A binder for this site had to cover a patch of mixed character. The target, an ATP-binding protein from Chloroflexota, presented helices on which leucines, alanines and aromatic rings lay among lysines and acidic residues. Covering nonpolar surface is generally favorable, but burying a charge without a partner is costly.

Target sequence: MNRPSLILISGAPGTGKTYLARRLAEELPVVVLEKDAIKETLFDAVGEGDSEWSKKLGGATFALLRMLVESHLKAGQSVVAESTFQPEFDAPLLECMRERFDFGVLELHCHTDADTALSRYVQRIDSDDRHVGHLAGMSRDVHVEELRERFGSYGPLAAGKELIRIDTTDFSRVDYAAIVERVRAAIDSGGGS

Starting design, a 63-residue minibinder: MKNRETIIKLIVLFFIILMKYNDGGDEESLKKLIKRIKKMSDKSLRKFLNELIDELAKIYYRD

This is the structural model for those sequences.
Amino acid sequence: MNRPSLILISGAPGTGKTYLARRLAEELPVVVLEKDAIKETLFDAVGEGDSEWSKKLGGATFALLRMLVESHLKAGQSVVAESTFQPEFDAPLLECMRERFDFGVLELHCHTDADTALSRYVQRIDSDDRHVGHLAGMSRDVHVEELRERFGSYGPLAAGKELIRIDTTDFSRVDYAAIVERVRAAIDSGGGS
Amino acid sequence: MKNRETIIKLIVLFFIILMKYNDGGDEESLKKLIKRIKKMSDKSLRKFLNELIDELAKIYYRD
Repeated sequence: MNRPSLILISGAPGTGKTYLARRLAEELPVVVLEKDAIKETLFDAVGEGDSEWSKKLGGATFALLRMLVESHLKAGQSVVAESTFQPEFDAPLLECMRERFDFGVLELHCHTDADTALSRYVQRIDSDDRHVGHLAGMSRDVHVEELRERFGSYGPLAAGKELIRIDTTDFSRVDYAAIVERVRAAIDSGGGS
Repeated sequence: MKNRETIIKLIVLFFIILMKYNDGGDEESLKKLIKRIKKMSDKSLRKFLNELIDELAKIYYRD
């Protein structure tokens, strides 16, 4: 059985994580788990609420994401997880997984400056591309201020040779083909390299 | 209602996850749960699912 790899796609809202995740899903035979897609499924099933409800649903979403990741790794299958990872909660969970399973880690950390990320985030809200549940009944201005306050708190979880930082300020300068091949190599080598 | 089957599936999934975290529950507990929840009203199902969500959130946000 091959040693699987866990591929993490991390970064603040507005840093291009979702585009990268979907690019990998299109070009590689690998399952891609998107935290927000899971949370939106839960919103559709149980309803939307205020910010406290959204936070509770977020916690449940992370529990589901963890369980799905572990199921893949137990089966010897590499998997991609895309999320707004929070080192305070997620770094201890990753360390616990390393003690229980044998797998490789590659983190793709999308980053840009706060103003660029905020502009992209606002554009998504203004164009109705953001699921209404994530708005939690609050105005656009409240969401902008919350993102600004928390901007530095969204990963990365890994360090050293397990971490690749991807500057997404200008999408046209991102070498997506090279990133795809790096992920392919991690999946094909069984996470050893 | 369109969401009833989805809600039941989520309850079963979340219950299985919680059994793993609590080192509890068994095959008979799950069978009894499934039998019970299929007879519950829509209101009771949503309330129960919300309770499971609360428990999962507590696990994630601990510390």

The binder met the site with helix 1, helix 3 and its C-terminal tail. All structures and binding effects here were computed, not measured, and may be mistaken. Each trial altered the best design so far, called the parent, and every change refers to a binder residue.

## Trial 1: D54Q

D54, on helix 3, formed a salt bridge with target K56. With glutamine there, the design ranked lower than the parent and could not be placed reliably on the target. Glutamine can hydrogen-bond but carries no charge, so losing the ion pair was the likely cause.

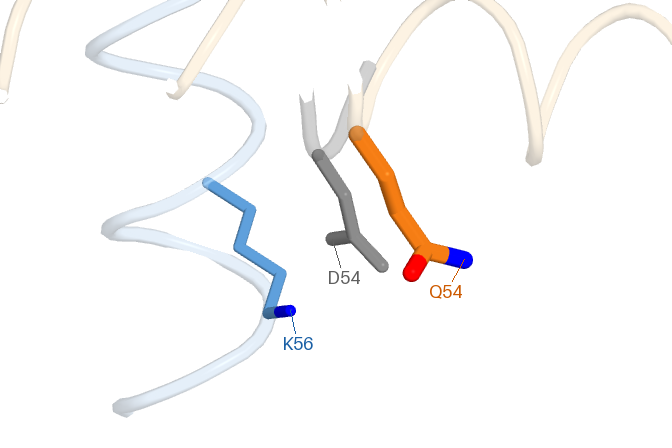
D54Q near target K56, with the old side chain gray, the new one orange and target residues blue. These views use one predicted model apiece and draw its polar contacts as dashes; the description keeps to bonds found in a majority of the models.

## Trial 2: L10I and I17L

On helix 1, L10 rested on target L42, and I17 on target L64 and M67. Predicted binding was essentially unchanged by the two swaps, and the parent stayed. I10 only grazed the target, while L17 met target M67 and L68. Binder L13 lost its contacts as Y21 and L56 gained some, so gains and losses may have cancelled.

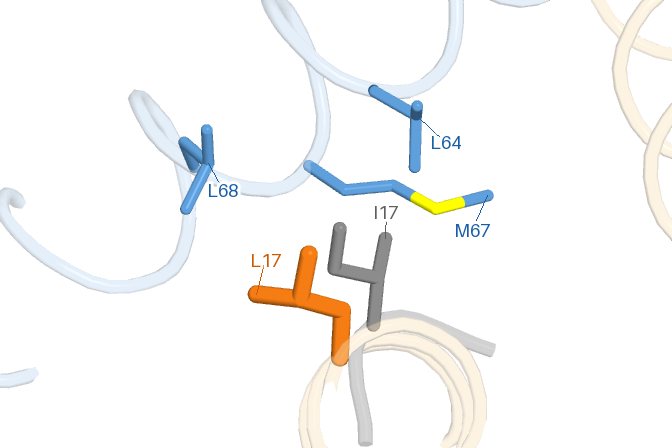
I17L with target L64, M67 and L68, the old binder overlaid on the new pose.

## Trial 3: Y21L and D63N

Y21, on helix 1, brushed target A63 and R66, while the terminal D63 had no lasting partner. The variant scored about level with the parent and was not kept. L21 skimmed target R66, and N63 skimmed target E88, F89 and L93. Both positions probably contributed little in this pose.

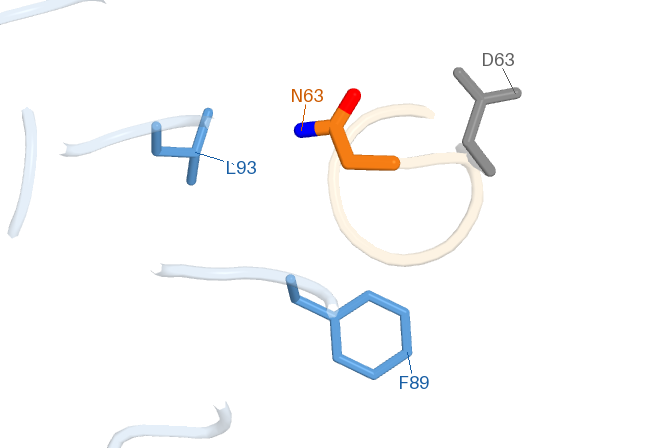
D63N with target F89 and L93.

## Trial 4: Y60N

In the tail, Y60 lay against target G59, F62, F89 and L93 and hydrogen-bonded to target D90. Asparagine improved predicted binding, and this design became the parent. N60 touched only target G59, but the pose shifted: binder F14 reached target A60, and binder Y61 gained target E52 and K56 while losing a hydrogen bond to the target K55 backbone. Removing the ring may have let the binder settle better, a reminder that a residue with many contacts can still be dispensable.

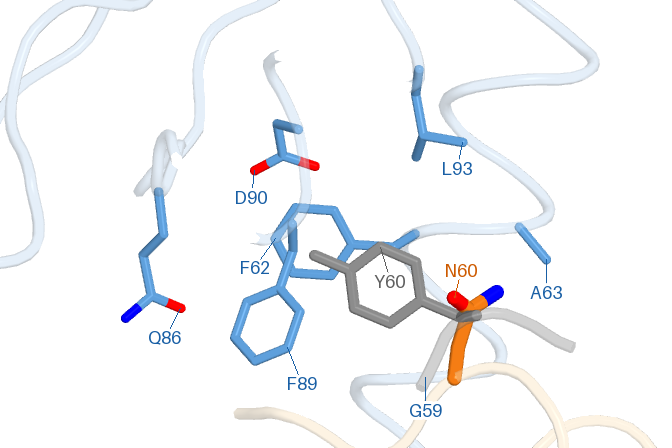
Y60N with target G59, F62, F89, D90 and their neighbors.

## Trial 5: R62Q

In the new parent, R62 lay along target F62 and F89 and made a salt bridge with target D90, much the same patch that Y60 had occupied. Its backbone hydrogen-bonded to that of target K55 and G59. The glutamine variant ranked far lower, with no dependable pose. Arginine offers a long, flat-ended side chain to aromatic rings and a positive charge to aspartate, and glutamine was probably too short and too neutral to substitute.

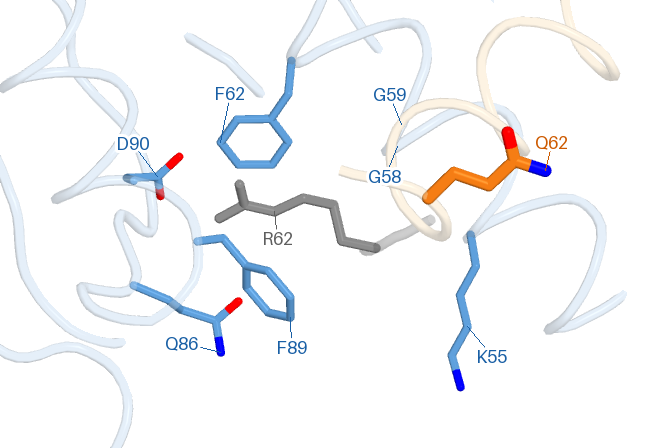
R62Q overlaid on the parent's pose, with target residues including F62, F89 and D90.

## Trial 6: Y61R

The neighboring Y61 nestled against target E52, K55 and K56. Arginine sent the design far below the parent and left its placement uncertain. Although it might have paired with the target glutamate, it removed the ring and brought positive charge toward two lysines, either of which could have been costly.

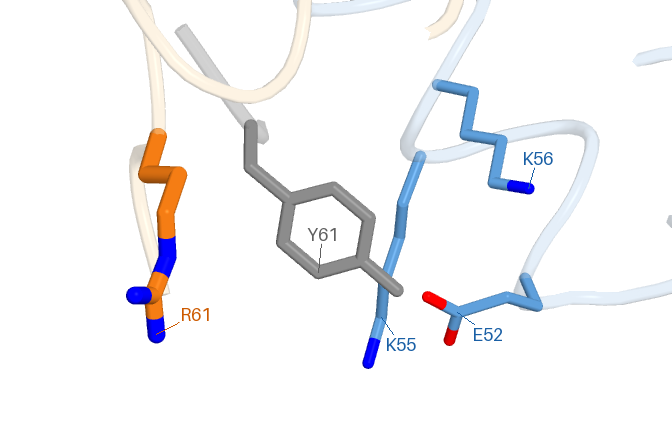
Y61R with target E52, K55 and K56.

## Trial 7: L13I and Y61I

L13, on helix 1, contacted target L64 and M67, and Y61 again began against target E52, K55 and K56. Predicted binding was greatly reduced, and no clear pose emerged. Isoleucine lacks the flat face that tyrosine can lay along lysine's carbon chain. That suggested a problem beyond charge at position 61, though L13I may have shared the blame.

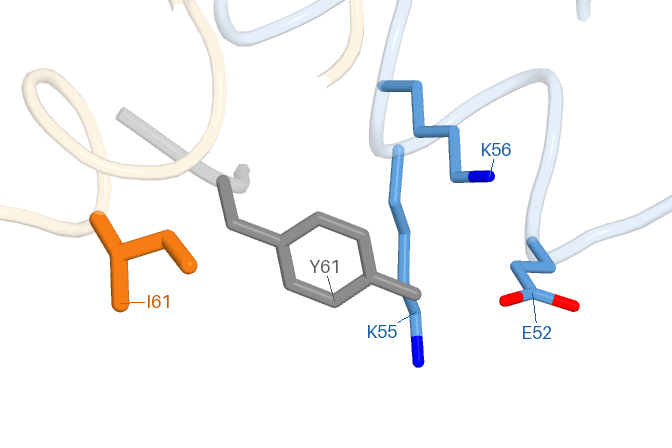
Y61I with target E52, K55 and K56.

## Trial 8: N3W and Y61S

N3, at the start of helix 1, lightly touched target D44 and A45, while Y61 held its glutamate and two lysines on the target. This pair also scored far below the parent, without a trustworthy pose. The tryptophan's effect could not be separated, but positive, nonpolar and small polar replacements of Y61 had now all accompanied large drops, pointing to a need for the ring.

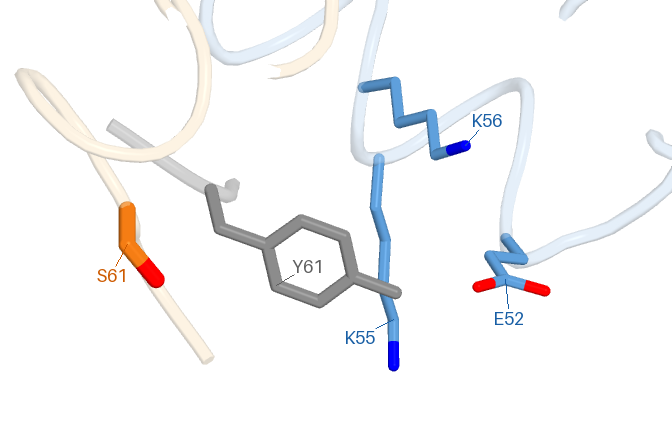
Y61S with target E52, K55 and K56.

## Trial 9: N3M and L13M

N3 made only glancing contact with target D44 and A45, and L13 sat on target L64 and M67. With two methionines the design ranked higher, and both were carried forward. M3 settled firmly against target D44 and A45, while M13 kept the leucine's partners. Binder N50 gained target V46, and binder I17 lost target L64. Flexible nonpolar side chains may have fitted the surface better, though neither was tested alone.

——

Copy every line of the data that carries the word "Repeated".

Repeated sequence: MNRPSLILISGAPGTGKTYLARRLAEELPVVVLEKDAIKETLFDAVGEGDSEWSKKLGGATFALLRMLVESHLKAGQSVVAESTFQPEFDAPLLECMRERFDFGVLELHCHTDADTALSRYVQRIDSDDRHVGHLAGMSRDVHVEELRERFGSYGPLAAGKELIRIDTTDFSRVDYAAIVERVRAAIDSGGGS
Repeated sequence: MKNRETIIKLIVLFFIILMKYNDGGDEESLKKLIKRIKKMSDKSLRKFLNELIDELAKIYYRD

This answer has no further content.